# ASSIGNED TASK:
Look through the data below and output, unchanged, every line from the one holding "On this prediction, I101F" through the one holding "## Step 6. G106R", inclusive. Skip the pictures.

# SOURCE DATA:
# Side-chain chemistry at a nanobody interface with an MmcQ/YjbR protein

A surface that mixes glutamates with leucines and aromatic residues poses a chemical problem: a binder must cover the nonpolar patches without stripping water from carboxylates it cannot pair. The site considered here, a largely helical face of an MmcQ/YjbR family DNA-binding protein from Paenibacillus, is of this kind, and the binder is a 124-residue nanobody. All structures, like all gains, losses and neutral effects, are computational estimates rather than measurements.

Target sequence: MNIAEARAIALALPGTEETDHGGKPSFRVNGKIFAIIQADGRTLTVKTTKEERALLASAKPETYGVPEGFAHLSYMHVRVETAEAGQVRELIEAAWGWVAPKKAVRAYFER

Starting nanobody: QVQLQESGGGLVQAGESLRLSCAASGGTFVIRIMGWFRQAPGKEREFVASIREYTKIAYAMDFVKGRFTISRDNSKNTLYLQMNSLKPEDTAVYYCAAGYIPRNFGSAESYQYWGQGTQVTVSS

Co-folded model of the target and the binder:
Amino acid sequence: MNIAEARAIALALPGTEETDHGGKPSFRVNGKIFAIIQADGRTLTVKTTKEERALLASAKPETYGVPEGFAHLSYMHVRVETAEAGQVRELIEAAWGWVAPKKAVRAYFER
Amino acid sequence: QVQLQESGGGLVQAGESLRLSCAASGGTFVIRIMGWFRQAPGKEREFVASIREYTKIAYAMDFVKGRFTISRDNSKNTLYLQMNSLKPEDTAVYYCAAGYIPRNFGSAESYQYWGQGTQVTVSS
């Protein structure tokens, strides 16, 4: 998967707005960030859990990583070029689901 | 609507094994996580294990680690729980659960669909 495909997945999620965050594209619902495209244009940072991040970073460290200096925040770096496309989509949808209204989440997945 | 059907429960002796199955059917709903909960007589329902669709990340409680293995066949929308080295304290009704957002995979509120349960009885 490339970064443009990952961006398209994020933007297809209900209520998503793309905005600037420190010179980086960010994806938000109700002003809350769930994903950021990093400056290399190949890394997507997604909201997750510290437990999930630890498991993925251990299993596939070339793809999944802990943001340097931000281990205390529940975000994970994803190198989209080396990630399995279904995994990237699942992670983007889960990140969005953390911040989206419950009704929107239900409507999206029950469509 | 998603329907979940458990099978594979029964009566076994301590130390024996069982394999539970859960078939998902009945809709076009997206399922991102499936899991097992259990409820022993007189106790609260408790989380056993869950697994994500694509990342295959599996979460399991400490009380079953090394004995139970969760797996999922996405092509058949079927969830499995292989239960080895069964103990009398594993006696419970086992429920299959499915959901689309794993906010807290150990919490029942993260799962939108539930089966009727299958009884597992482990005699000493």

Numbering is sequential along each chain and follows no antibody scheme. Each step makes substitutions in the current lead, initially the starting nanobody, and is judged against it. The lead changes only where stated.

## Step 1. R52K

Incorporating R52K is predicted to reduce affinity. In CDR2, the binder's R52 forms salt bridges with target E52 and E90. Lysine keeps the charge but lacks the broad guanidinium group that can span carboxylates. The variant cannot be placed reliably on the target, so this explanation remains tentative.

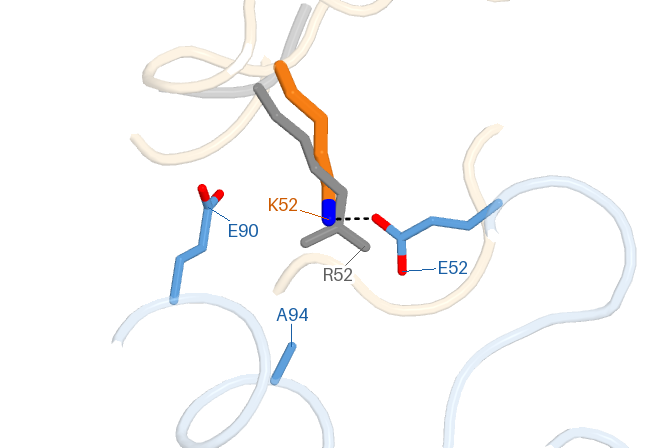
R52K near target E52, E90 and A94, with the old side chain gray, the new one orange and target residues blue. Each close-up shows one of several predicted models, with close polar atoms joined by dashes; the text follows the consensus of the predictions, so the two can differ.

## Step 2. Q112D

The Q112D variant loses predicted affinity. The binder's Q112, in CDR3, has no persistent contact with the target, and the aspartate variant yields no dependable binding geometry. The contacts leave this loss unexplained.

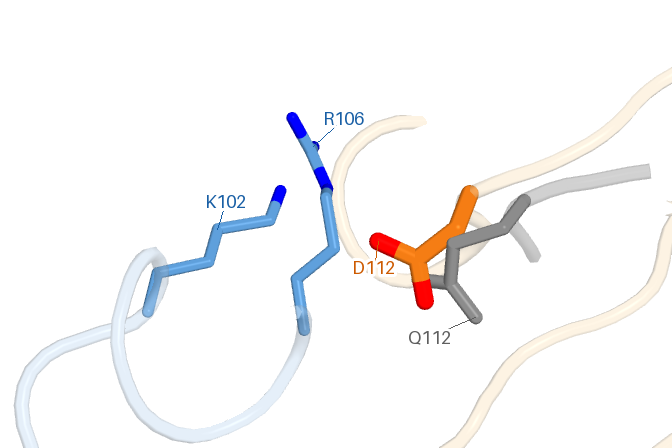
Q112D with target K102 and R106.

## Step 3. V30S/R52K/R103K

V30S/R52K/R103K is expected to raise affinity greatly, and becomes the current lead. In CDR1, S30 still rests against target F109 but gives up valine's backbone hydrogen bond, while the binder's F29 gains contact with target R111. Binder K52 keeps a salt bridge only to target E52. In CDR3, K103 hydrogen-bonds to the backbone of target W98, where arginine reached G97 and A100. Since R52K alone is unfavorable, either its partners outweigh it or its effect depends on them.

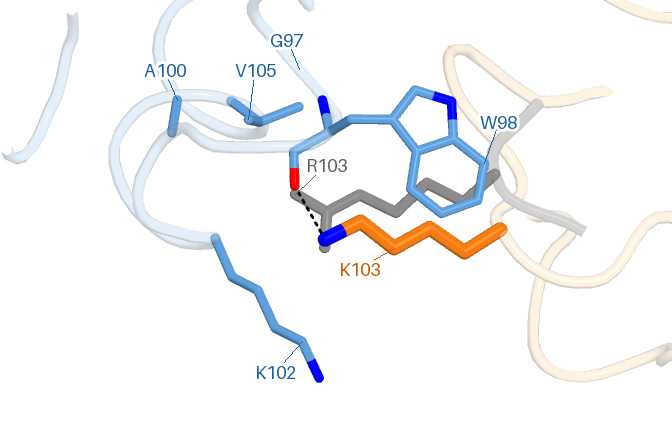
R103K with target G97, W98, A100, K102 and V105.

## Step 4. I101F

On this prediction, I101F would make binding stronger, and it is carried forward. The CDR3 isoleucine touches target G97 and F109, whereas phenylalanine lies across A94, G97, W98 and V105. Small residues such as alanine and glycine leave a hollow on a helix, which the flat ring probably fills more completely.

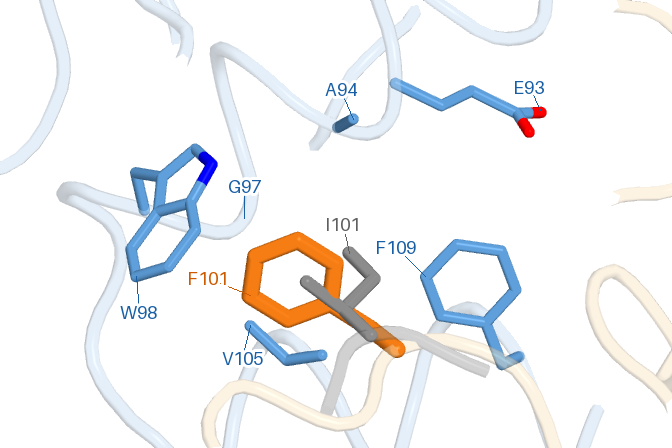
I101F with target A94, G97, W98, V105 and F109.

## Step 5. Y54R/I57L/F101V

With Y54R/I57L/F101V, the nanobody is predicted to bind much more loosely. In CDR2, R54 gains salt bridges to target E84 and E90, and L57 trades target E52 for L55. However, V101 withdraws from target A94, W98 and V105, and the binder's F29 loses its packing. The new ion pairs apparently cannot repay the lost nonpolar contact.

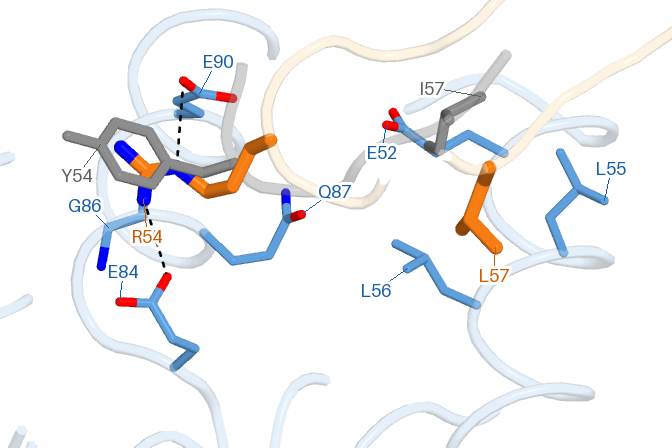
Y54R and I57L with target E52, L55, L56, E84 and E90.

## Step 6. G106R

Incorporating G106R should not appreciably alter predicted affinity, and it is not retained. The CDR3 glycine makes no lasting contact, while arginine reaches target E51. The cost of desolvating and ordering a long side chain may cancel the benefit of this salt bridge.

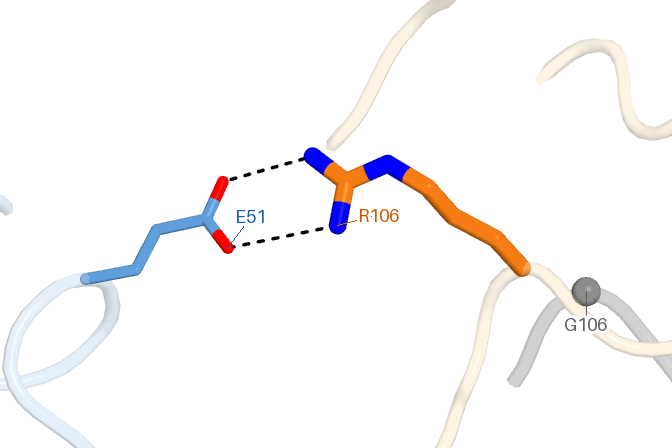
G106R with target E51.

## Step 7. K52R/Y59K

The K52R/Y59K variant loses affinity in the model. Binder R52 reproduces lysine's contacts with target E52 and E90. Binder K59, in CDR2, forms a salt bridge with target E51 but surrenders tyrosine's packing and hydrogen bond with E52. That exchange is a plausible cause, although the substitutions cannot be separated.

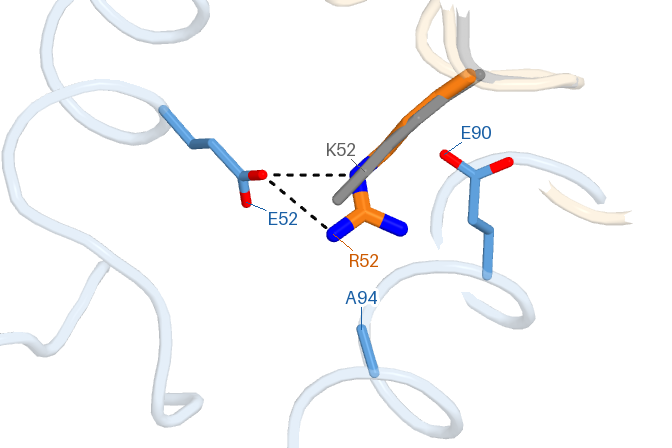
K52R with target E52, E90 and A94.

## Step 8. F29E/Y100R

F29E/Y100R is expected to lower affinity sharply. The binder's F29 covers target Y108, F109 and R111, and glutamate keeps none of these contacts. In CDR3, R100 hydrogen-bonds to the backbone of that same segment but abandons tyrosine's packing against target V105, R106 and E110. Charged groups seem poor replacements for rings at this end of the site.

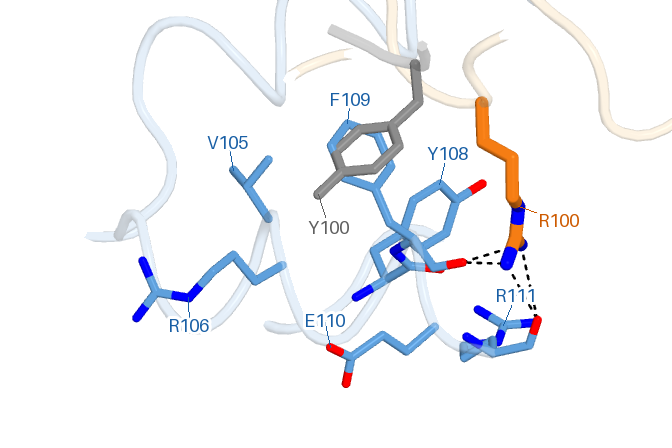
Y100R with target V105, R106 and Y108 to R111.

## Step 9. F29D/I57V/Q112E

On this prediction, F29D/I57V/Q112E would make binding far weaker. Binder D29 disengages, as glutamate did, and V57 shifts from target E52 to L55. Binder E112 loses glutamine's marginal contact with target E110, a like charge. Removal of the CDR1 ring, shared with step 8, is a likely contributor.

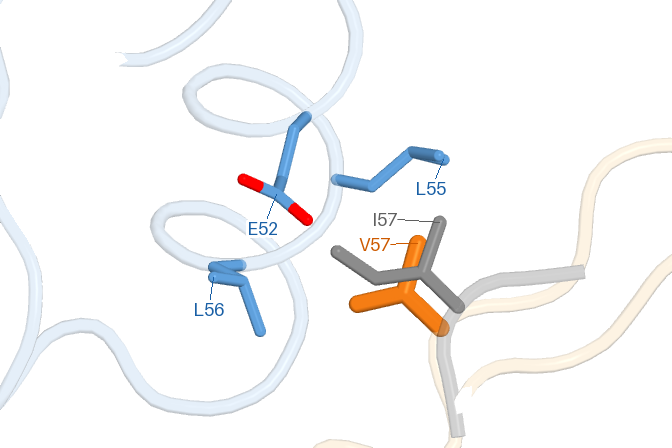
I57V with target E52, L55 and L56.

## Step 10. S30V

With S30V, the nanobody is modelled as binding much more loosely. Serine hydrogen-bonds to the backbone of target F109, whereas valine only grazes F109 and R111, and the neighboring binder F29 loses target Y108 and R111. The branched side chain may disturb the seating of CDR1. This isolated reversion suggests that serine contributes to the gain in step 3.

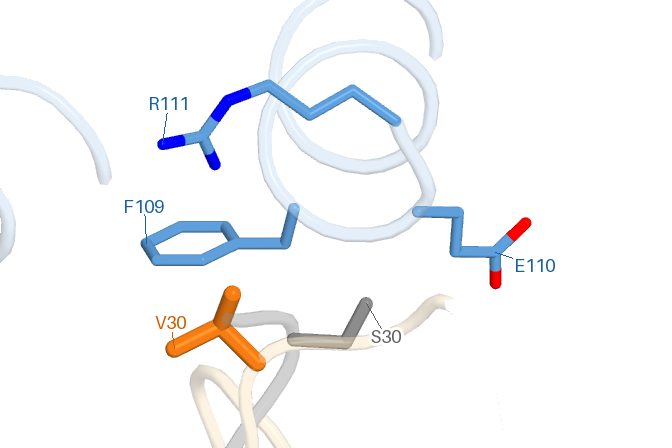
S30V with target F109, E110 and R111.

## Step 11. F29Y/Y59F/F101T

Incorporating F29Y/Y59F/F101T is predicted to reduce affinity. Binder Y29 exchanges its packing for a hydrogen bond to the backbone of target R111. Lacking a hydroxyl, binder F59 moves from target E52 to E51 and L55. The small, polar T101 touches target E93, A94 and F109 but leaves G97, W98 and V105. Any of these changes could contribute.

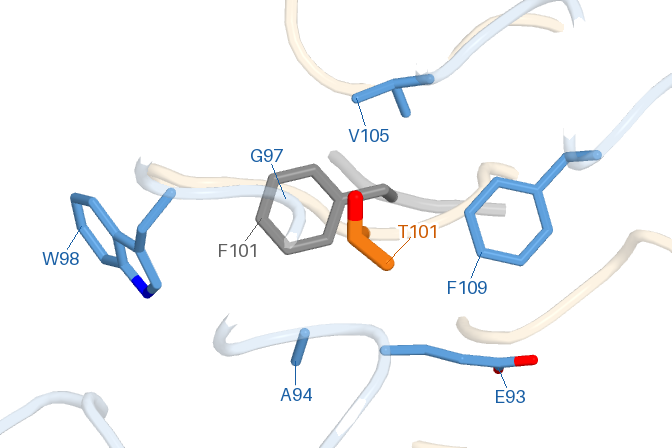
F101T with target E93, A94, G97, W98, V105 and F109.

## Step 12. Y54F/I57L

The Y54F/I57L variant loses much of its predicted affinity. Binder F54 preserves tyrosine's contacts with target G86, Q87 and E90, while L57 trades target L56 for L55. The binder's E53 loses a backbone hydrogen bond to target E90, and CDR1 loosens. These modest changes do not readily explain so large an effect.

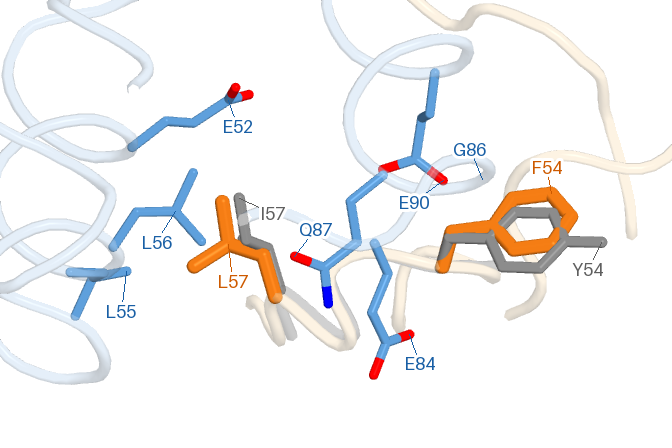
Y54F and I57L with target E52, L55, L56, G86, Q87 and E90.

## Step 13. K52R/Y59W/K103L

# WRITTEN RESPONSE:
On this prediction, I101F would make binding stronger, and it is carried forward. The CDR3 isoleucine touches target G97 and F109, whereas phenylalanine lies across A94, G97, W98 and V105. Small residues such as alanine and glycine leave a hollow on a helix, which the flat ring probably fills more completely.

I101F with target A94, G97, W98, V105 and F109.

## Step 5. Y54R/I57L/F101V

With Y54R/I57L/F101V, the nanobody is predicted to bind much more loosely. In CDR2, R54 gains salt bridges to target E84 and E90, and L57 trades target E52 for L55. However, V101 withdraws from target A94, W98 and V105, and the binder's F29 loses its packing. The new ion pairs apparently cannot repay the lost nonpolar contact.

Y54R and I57L with target E52, L55, L56, E84 and E90.

## Step 6. G106R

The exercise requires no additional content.